• **Activity**
What you should give back is a precise copy of the lines below from the one containing "Met67 and Gly69." through the one containing "Valine in place of Asp53, with", with no pictures.

• **Working data**
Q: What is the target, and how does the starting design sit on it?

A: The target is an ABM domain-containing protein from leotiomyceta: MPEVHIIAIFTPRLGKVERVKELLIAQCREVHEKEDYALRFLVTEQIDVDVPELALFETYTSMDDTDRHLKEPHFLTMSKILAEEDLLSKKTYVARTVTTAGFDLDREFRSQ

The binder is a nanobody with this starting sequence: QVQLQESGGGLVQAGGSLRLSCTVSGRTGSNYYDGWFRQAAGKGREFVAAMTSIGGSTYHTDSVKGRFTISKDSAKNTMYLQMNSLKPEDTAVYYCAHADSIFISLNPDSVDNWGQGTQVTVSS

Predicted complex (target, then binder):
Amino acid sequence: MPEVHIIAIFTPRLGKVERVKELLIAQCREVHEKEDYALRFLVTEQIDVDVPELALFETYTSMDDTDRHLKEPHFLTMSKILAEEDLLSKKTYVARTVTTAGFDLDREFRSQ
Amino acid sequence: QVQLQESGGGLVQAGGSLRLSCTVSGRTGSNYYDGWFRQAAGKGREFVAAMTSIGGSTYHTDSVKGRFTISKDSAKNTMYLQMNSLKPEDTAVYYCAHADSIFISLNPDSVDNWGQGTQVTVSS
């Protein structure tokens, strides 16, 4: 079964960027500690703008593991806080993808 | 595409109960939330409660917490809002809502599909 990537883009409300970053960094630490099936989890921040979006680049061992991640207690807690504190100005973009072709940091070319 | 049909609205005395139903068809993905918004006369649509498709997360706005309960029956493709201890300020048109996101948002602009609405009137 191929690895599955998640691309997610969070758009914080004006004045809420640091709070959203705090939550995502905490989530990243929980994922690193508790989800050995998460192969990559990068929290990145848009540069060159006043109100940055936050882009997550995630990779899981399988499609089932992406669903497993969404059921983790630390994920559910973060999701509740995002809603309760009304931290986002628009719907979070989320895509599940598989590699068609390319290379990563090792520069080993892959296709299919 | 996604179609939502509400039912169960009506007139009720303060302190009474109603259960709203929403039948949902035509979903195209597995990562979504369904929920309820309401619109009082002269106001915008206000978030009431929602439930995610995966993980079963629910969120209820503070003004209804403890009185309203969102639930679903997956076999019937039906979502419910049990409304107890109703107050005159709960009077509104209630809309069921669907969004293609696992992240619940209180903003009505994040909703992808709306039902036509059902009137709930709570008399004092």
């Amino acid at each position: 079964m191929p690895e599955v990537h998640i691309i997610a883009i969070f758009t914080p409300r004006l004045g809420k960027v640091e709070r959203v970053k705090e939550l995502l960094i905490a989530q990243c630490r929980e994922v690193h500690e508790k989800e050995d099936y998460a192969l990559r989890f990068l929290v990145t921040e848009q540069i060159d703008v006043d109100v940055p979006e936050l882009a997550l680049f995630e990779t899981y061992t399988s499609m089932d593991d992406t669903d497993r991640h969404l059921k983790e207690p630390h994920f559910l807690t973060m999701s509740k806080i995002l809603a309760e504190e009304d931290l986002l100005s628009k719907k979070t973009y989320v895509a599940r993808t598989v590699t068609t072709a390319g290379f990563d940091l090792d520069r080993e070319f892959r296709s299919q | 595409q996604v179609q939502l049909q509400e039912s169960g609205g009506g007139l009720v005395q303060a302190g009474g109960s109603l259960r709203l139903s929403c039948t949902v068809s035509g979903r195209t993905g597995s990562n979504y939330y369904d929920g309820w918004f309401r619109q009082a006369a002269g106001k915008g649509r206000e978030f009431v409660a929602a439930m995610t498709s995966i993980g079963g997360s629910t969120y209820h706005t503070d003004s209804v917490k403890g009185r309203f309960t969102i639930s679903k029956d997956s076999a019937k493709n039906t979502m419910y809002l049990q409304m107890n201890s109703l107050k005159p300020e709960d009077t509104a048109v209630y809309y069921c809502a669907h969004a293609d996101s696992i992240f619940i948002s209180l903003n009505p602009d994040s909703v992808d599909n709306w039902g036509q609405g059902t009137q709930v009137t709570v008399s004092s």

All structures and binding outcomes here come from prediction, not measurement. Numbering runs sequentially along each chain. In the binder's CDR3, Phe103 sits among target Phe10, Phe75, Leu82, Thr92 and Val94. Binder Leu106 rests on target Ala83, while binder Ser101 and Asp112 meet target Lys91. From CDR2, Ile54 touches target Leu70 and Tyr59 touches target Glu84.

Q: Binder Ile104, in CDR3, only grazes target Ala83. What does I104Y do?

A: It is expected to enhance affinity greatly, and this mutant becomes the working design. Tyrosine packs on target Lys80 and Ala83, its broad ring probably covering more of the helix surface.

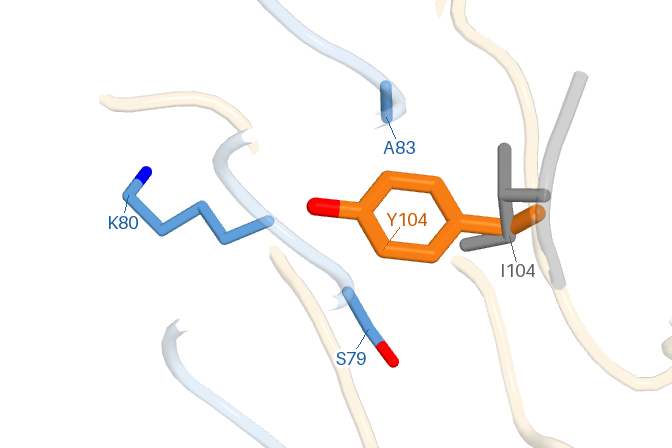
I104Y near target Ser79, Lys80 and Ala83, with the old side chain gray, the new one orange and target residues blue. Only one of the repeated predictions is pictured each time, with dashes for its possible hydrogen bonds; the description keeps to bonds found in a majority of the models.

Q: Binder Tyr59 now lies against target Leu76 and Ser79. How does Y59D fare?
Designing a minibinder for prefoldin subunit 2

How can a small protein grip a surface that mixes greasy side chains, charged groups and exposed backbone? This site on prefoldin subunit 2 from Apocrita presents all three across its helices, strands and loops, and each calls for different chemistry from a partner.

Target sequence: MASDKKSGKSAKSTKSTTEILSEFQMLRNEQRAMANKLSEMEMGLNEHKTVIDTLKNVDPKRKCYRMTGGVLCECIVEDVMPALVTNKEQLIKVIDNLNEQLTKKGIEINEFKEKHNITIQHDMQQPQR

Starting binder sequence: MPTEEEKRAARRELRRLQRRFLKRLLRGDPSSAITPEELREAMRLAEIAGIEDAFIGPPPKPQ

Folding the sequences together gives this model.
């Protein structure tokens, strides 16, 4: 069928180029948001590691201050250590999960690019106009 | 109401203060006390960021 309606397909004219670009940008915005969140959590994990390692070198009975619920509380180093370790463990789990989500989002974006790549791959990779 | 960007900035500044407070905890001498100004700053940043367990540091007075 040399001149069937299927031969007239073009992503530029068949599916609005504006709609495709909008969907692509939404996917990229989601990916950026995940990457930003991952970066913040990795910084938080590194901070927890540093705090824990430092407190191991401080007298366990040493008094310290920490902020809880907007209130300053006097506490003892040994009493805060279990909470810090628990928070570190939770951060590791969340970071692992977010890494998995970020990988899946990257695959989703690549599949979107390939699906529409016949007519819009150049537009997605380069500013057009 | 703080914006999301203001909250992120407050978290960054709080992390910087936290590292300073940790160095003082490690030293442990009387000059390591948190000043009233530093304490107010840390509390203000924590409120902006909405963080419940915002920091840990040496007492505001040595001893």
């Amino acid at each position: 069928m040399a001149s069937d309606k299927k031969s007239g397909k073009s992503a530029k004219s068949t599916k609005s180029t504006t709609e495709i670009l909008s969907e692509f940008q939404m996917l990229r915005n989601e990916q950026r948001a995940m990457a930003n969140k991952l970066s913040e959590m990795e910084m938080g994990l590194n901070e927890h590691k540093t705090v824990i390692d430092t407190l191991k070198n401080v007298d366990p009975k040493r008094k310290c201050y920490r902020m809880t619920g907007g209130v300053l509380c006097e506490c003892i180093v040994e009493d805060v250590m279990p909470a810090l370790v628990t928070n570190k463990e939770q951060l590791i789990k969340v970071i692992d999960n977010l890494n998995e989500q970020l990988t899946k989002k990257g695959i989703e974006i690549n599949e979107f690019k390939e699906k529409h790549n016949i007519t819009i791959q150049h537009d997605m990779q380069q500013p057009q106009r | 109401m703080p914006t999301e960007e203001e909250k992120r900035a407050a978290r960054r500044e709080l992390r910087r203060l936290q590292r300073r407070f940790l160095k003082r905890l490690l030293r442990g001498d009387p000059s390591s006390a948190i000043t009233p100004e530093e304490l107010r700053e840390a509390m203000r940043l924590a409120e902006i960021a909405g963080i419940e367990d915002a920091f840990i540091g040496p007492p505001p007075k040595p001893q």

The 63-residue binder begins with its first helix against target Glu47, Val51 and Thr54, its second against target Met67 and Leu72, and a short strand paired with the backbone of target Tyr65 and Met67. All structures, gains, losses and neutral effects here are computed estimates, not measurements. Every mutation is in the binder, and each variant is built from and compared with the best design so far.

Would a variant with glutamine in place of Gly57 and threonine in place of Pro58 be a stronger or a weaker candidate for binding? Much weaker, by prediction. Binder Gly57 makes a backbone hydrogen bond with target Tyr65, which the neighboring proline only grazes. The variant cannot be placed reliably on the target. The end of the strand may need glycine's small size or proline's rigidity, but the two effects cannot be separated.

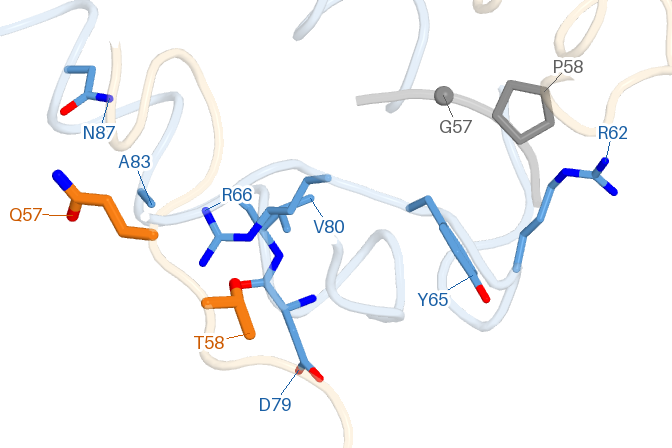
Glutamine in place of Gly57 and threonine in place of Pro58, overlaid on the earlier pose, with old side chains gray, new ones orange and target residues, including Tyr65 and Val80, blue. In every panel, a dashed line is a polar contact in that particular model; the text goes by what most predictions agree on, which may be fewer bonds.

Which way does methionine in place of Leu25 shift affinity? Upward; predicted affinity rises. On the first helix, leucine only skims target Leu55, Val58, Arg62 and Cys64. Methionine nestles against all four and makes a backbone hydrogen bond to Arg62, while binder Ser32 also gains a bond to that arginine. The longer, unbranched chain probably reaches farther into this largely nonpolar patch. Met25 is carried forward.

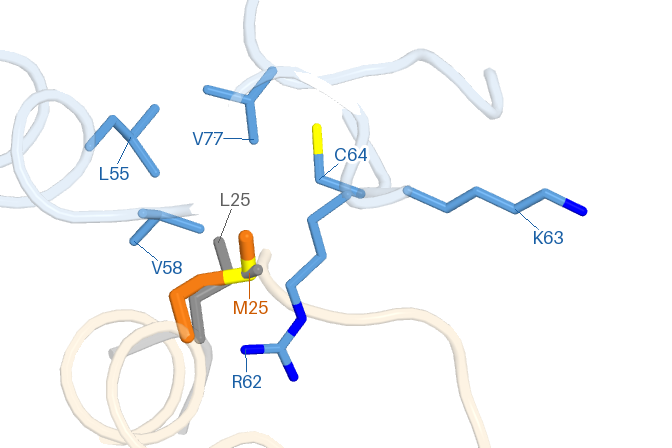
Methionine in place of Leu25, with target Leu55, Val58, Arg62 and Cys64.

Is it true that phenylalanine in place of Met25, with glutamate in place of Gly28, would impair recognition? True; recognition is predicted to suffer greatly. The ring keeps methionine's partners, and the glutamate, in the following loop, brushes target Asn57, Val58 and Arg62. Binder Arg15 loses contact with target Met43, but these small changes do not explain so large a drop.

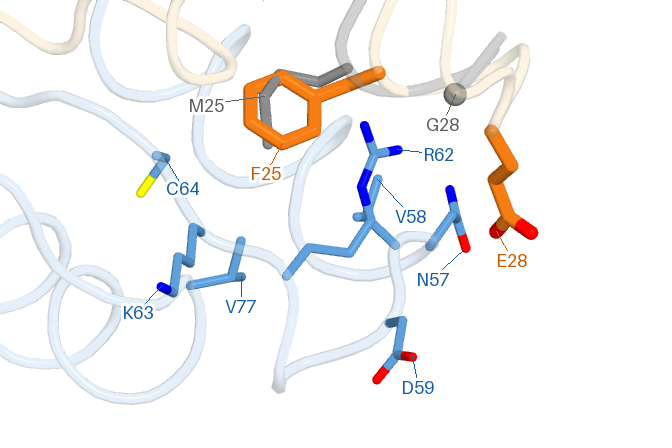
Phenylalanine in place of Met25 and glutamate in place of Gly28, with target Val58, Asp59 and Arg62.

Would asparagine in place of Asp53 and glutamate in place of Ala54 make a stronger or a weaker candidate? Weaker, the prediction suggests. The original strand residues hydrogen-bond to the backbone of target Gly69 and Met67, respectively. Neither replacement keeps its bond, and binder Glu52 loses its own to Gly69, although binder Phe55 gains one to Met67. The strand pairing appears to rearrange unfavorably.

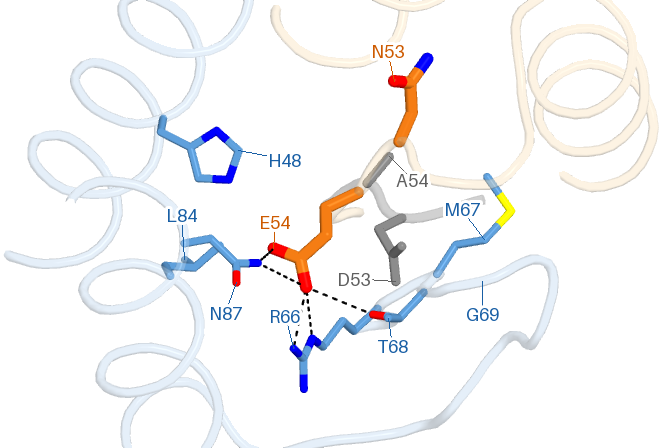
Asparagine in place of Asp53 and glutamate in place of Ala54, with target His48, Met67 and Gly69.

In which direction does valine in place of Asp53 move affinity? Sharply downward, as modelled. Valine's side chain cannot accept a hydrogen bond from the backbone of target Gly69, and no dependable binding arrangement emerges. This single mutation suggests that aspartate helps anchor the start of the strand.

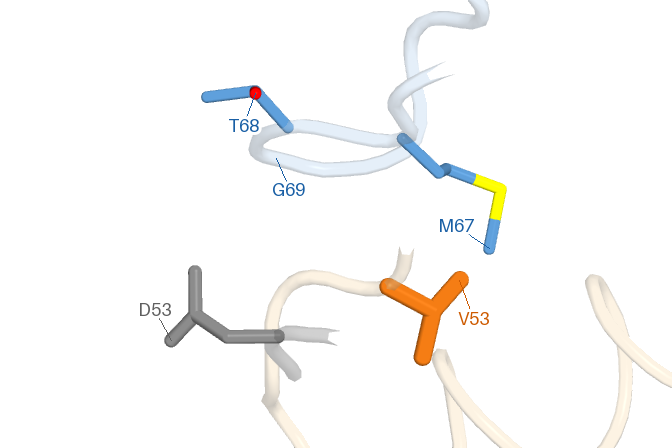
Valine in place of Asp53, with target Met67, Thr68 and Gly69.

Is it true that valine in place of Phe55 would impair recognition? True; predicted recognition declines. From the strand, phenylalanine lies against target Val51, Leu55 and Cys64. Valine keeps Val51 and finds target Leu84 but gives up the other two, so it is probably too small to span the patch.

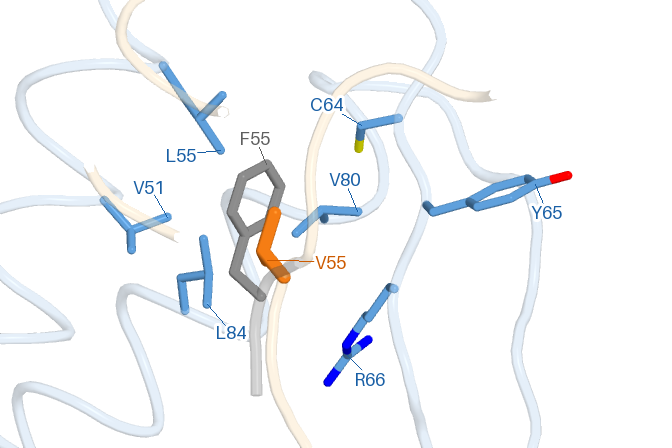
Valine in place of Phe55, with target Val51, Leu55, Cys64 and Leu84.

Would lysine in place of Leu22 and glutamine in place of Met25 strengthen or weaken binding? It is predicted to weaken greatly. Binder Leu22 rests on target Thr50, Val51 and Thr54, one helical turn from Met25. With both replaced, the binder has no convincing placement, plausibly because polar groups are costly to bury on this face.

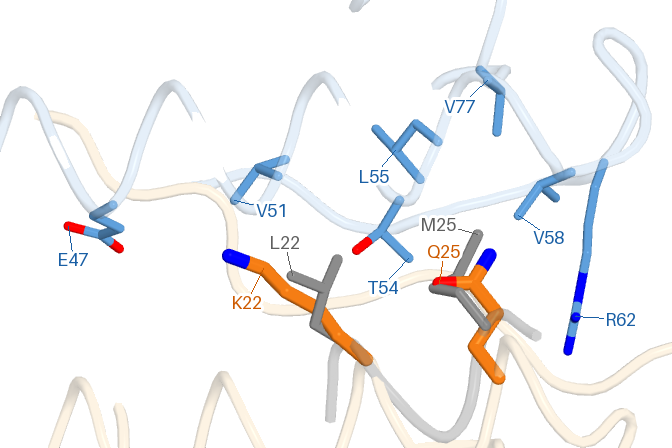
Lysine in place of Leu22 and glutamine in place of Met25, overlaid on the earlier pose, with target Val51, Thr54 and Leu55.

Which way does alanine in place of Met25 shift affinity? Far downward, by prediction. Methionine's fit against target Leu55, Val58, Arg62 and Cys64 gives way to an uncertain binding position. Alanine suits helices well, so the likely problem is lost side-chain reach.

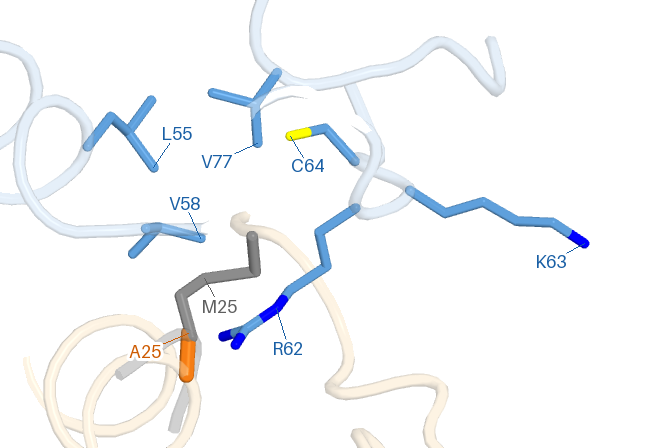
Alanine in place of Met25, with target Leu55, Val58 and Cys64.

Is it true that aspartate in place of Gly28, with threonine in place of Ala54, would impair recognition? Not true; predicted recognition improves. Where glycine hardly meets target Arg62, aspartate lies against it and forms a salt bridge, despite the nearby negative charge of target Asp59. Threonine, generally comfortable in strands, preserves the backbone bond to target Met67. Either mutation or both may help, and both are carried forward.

• **Answer**
Asparagine in place of Asp53 and glutamate in place of Ala54, with target His48, Met67 and Gly69.

In which direction does valine in place of Asp53 move affinity? Sharply downward, as modelled. Valine's side chain cannot accept a hydrogen bond from the backbone of target Gly69, and no dependable binding arrangement emerges. This single mutation suggests that aspartate helps anchor the start of the strand.

Valine in place of Asp53, with target Met67, Thr68 and Gly69.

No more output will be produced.